The volatility looks dramatic, but it does not automatically signal the end of the bull market.
What we are likely seeing is a classic late-stage correction within a strong trend, triggered by thin liquidity, margin calls, and cross-asset stress. When metals rise too far, too fast, they become a source of liquidity. Investors sell what is up to fund what is breaking elsewhere. A firmer dollar and crowded positioning simply accelerated the move.
Can momentum rebuild quickly?
Yes, but not in a straight line. If gold can stabilise above the prior breakout zone around the low-$5,000s and volatility compresses, upside momentum can return.
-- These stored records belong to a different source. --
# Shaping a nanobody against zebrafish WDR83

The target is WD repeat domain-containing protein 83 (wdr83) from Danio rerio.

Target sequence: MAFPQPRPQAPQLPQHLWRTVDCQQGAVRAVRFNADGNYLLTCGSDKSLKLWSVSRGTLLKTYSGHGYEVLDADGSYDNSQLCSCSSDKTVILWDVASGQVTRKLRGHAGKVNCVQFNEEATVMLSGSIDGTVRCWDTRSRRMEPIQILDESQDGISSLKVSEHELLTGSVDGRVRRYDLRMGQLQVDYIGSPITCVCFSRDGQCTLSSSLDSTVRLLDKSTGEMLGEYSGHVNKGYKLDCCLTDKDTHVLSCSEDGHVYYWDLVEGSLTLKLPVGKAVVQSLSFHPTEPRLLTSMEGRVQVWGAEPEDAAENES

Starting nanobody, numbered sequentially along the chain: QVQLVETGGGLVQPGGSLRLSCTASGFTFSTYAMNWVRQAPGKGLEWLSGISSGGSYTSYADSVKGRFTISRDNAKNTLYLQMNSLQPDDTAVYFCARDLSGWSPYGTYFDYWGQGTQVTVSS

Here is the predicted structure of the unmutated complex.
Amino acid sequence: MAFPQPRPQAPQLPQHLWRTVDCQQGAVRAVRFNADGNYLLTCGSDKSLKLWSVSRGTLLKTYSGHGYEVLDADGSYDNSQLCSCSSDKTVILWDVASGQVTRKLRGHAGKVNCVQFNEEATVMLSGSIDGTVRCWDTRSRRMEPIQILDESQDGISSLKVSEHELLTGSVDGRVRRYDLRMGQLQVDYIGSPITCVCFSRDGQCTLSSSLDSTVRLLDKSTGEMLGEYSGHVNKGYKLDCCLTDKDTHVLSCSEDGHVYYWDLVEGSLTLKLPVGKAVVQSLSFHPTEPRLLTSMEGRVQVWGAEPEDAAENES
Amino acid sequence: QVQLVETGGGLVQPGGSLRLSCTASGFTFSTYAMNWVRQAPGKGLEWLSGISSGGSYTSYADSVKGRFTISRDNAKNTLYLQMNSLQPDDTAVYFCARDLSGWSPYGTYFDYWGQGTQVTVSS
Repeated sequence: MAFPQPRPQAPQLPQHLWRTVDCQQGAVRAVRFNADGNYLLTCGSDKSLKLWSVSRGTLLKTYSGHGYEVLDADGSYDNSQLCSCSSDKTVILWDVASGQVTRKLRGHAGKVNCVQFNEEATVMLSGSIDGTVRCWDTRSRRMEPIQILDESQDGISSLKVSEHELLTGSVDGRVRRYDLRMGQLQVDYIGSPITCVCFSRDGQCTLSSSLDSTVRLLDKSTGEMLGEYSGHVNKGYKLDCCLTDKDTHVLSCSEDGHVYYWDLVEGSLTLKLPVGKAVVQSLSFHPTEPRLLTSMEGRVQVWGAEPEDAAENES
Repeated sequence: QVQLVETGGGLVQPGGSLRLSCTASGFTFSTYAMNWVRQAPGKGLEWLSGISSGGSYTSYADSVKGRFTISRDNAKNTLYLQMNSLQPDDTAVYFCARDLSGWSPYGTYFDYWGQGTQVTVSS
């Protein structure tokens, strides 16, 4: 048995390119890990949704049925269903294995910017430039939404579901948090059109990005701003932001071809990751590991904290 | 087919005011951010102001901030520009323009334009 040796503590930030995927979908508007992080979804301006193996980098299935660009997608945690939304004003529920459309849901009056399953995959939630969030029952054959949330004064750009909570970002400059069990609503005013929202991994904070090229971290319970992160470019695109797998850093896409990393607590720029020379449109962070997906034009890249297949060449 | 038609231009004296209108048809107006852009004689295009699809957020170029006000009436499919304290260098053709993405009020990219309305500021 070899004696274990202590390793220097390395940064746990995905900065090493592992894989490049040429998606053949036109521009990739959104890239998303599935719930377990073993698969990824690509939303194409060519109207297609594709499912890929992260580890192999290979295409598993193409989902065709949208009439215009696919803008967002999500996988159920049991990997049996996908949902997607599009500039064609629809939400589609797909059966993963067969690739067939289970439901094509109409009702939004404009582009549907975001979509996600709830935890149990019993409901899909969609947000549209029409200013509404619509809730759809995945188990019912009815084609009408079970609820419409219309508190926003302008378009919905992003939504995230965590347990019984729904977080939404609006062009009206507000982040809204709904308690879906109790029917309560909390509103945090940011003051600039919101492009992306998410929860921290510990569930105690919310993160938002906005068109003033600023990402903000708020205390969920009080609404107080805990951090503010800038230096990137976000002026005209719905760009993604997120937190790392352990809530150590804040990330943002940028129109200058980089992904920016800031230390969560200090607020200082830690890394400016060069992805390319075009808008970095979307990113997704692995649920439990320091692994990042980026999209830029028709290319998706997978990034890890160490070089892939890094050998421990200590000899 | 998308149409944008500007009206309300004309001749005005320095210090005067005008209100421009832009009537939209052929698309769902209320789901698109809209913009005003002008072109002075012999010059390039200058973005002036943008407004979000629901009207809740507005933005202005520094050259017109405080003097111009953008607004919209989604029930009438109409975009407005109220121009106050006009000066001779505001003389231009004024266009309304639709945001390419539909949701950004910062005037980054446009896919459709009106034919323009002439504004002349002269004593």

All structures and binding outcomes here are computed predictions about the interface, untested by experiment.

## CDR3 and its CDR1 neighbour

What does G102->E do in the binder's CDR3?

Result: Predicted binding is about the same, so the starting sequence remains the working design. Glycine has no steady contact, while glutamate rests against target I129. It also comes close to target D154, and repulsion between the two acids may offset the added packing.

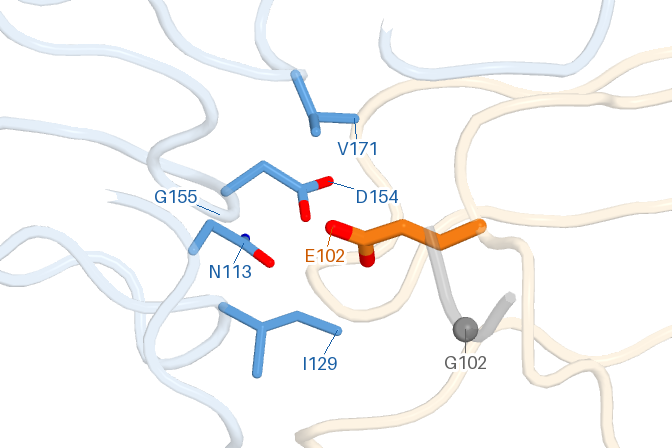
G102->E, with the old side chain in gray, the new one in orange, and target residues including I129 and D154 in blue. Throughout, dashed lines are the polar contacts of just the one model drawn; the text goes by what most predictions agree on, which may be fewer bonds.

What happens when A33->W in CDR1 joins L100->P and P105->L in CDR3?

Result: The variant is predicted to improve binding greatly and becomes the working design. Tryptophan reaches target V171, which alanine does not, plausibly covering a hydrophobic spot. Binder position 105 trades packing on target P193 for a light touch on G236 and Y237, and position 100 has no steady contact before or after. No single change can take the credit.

Silver will remain more volatile and usually lags first on the rebound due to its higher speculative component.
Sell or add?
Into panic selling, I would not chase exits. For long-term holders, this looks more like a trimming or hedging zone rather than a full liquidation. For those underweight, staggered adds make sense only after volatility cools and price bases. Catching falling knives in one-minute bars is not a strategy.
Is the bull still here?
Structurally, yes. Central bank demand, geopolitical risk, and long-term currency debasement have not changed in a week. What has changed is positioning. Bulls needed to be shaken out. That process is uncomfortable, but it is often how secular uptrends reset before the next leg.
In short, this looks like a violent reset, not a thesis break. The next few sessions are about stabilisation, not hero trades.